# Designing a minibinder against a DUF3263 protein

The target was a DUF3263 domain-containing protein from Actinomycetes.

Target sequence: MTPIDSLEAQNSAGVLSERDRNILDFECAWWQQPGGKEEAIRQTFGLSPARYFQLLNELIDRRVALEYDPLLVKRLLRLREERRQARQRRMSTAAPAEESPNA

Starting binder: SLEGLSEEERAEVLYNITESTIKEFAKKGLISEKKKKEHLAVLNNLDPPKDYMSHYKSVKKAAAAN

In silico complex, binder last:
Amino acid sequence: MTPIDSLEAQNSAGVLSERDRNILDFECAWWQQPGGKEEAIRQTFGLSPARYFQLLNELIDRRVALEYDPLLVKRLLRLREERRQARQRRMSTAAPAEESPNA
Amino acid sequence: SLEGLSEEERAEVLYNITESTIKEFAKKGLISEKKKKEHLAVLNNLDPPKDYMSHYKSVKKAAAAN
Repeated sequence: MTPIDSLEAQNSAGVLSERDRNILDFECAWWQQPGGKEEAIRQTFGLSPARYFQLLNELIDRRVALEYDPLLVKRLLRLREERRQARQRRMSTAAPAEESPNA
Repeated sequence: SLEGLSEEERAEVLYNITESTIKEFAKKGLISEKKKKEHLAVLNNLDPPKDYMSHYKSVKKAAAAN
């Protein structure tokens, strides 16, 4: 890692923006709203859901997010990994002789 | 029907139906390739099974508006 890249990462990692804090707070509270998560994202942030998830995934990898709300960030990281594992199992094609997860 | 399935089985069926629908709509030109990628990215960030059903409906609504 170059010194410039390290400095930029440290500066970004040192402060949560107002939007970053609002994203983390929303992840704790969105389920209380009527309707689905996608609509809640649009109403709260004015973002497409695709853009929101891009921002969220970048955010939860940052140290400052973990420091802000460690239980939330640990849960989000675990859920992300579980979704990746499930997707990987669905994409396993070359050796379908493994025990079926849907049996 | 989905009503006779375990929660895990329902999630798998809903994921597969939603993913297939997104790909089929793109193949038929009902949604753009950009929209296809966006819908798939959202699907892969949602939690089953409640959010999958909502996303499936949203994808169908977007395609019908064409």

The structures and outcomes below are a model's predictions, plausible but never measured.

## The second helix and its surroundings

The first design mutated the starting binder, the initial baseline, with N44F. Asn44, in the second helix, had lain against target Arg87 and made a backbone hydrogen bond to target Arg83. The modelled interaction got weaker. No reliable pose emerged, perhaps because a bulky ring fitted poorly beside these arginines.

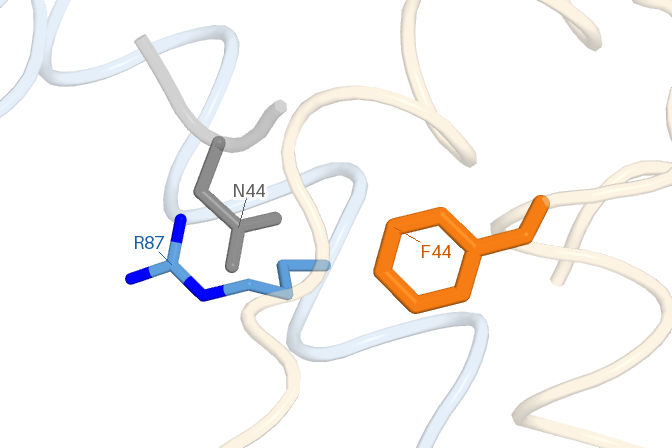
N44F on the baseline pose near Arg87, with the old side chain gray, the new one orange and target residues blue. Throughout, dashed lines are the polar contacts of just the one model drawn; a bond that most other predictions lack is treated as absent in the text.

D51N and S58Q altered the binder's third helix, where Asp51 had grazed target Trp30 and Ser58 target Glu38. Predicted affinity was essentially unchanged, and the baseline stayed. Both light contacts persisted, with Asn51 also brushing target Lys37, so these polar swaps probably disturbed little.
◆ ◆ ◆ ◆ ◆ ◆ ◆
■ **What the task requires**: When a line contains the string "sequence", copy it from the records.

■ **Solution for this problem**:
Target sequence: MTPIDSLEAQNSAGVLSERDRNILDFECAWWQQPGGKEEAIRQTFGLSPARYFQLLNELIDRRVALEYDPLLVKRLLRLREERRQARQRRMSTAAPAEESPNA
Amino acid sequence: MTPIDSLEAQNSAGVLSERDRNILDFECAWWQQPGGKEEAIRQTFGLSPARYFQLLNELIDRRVALEYDPLLVKRLLRLREERRQARQRRMSTAAPAEESPNA
Amino acid sequence: SLEGLSEEERAEVLYNITESTIKEFAKKGLISEKKKKEHLAVLNNLDPPKDYMSHYKSVKKAAAAN
Repeated sequence: MTPIDSLEAQNSAGVLSERDRNILDFECAWWQQPGGKEEAIRQTFGLSPARYFQLLNELIDRRVALEYDPLLVKRLLRLREERRQARQRRMSTAAPAEESPNA
Repeated sequence: SLEGLSEEERAEVLYNITESTIKEFAKKGLISEKKKKEHLAVLNNLDPPKDYMSHYKSVKKAAAAN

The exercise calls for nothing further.